--- Goal of the exercise ---
Copy out the data below from the line containing "With Ile61 to" to the line containing "Phe57 to Trp, also", both lines included, with all images left out.

--- Dataset records ---
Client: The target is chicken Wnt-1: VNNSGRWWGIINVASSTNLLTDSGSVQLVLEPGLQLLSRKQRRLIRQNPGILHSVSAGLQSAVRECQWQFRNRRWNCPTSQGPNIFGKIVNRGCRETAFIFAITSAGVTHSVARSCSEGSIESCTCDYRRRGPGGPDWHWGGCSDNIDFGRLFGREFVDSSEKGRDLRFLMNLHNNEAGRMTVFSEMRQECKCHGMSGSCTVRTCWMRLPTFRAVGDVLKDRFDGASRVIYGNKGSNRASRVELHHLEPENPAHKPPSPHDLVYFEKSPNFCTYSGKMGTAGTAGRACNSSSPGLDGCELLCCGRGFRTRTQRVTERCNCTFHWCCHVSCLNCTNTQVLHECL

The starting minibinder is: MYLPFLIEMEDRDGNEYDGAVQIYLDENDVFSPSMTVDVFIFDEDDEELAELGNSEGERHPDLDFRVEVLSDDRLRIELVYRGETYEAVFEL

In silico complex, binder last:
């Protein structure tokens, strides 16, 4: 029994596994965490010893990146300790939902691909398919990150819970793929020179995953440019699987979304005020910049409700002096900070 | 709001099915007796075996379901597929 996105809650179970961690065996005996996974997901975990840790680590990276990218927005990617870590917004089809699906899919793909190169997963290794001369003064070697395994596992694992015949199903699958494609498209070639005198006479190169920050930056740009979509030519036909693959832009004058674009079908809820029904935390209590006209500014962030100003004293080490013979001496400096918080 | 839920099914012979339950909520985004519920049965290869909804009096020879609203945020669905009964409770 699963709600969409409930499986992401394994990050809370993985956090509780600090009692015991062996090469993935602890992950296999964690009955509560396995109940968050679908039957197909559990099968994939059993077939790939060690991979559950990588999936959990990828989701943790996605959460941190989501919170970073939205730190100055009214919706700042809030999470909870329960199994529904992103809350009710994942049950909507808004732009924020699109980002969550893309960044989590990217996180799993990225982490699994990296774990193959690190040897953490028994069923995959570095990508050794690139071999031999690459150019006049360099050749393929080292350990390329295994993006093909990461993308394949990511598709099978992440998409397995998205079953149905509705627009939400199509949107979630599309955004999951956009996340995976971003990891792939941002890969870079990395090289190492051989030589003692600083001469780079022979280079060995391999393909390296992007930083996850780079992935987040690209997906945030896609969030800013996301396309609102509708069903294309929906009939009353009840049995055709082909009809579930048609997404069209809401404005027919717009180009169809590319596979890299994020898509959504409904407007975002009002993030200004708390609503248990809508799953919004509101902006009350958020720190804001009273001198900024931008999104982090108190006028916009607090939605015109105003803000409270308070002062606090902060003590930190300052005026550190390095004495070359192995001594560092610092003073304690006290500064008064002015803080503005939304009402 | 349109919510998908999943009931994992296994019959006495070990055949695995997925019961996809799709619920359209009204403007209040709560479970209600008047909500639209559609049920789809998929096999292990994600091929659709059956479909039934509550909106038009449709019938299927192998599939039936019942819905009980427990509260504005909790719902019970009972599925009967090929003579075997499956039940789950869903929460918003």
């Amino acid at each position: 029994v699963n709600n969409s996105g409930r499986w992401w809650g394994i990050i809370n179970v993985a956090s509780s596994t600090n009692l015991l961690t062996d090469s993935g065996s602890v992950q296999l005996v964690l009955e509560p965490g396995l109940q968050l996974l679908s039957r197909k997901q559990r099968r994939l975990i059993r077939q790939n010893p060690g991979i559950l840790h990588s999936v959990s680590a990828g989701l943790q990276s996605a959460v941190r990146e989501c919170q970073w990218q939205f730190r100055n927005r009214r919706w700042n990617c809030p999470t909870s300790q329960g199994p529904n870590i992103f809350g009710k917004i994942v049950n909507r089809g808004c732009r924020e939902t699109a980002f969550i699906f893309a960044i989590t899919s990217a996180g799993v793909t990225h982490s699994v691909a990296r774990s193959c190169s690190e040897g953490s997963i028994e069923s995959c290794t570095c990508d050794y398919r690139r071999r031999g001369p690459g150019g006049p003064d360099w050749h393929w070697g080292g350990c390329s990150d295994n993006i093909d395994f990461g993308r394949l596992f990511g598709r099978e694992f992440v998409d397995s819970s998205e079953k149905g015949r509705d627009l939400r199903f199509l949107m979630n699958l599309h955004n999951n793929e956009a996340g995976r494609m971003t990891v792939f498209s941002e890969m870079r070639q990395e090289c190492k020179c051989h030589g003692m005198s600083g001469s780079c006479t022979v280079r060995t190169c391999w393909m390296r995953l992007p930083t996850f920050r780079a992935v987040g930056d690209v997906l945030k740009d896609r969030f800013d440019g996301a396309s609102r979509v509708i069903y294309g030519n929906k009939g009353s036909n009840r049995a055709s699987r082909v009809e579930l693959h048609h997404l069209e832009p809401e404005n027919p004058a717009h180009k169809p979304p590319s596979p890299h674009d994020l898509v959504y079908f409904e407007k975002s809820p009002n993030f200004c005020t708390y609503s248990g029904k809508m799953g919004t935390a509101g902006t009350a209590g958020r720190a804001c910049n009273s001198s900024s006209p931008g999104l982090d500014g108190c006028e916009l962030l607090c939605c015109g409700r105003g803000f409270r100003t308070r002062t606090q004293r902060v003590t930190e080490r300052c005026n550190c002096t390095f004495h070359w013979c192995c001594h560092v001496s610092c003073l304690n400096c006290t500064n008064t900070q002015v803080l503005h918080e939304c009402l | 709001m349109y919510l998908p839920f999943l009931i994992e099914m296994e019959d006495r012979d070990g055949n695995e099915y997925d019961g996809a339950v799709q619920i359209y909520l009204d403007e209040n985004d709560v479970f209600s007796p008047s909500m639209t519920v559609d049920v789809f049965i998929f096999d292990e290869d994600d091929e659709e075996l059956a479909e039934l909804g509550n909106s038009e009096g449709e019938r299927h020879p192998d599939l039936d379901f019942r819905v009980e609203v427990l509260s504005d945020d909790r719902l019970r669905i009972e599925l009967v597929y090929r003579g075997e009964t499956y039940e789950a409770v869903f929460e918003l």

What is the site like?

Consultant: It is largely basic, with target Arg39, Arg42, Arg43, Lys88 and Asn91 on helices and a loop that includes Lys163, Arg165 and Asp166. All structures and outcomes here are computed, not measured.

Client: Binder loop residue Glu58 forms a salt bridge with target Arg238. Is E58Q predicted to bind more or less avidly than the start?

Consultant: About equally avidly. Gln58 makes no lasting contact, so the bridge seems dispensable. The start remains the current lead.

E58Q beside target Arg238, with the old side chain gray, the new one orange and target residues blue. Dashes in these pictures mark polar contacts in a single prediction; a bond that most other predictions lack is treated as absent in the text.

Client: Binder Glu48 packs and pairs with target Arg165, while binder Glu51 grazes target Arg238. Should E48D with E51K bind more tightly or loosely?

---

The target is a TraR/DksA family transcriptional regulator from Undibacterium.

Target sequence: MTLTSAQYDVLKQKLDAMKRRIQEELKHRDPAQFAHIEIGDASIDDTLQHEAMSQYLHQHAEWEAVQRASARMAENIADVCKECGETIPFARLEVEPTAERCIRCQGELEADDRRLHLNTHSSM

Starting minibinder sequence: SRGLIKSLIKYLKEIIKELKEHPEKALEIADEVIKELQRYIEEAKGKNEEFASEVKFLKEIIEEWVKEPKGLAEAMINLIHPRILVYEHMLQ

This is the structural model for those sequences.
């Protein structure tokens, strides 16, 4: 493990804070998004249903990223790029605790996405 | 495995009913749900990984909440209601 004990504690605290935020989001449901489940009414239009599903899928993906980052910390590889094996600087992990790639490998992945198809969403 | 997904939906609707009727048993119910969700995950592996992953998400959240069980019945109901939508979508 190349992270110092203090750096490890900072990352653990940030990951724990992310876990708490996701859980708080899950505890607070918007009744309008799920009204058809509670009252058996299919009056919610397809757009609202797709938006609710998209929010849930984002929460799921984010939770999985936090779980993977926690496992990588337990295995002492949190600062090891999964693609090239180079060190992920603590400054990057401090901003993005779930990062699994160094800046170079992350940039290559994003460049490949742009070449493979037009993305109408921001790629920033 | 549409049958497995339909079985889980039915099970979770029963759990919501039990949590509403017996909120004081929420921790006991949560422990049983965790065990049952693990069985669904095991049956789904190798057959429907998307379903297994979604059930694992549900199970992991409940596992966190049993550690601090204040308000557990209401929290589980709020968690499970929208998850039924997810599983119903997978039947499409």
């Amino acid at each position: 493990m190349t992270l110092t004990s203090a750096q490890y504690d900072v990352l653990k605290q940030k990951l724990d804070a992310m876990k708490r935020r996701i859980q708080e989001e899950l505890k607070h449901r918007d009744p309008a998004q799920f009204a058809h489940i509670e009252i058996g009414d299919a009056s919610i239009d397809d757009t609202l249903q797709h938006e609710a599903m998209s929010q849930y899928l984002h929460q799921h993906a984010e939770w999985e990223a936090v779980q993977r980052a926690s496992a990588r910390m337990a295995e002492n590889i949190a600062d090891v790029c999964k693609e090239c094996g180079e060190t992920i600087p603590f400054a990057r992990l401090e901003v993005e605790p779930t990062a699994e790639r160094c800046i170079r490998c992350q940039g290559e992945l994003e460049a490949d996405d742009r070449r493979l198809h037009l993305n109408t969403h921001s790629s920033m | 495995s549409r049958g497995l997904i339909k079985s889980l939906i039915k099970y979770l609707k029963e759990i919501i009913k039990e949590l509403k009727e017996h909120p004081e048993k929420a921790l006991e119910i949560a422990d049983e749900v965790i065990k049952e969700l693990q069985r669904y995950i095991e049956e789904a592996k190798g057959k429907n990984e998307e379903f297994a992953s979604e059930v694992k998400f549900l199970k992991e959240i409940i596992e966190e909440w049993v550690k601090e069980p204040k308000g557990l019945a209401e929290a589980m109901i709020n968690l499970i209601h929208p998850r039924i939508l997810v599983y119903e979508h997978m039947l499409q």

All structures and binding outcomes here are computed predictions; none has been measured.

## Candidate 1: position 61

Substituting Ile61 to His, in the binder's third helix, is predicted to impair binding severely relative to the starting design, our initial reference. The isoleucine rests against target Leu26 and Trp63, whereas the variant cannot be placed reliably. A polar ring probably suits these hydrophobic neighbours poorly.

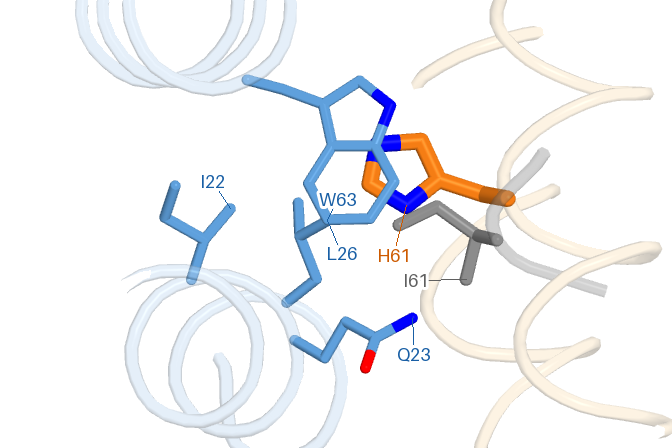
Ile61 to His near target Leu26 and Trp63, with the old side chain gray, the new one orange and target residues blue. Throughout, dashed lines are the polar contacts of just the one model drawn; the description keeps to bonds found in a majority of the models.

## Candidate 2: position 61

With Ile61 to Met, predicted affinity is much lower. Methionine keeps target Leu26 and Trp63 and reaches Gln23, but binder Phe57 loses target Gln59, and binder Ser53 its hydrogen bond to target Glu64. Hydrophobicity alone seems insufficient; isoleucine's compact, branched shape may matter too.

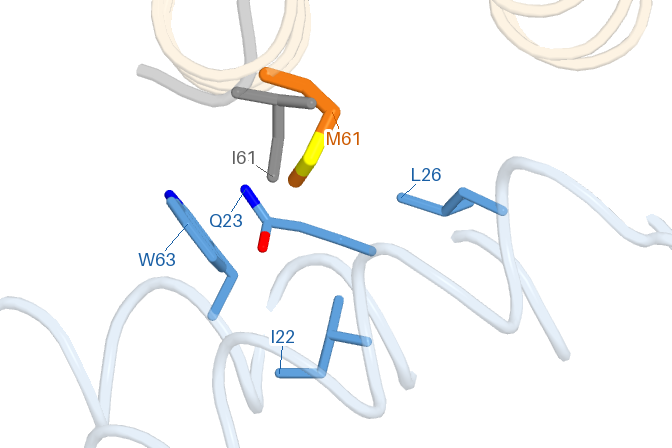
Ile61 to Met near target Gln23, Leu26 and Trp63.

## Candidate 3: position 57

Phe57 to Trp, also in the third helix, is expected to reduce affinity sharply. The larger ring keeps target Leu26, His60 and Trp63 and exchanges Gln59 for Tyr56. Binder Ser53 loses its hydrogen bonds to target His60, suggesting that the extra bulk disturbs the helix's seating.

--- Exercise response ---
With Ile61 to Met, predicted affinity is much lower. Methionine keeps target Leu26 and Trp63 and reaches Gln23, but binder Phe57 loses target Gln59, and binder Ser53 its hydrogen bond to target Glu64. Hydrophobicity alone seems insufficient; isoleucine's compact, branched shape may matter too.

Ile61 to Met near target Gln23, Leu26 and Trp63.

## Candidate 3: position 57

Phe57 to Trp, also in the third helix, is expected to reduce affinity sharply. The larger ring keeps target Leu26, His60 and Trp63 and exchanges Gln59 for Tyr56. Binder Ser53 loses its hydrogen bonds to target His60, suggesting that the extra bulk disturbs the helix's seating.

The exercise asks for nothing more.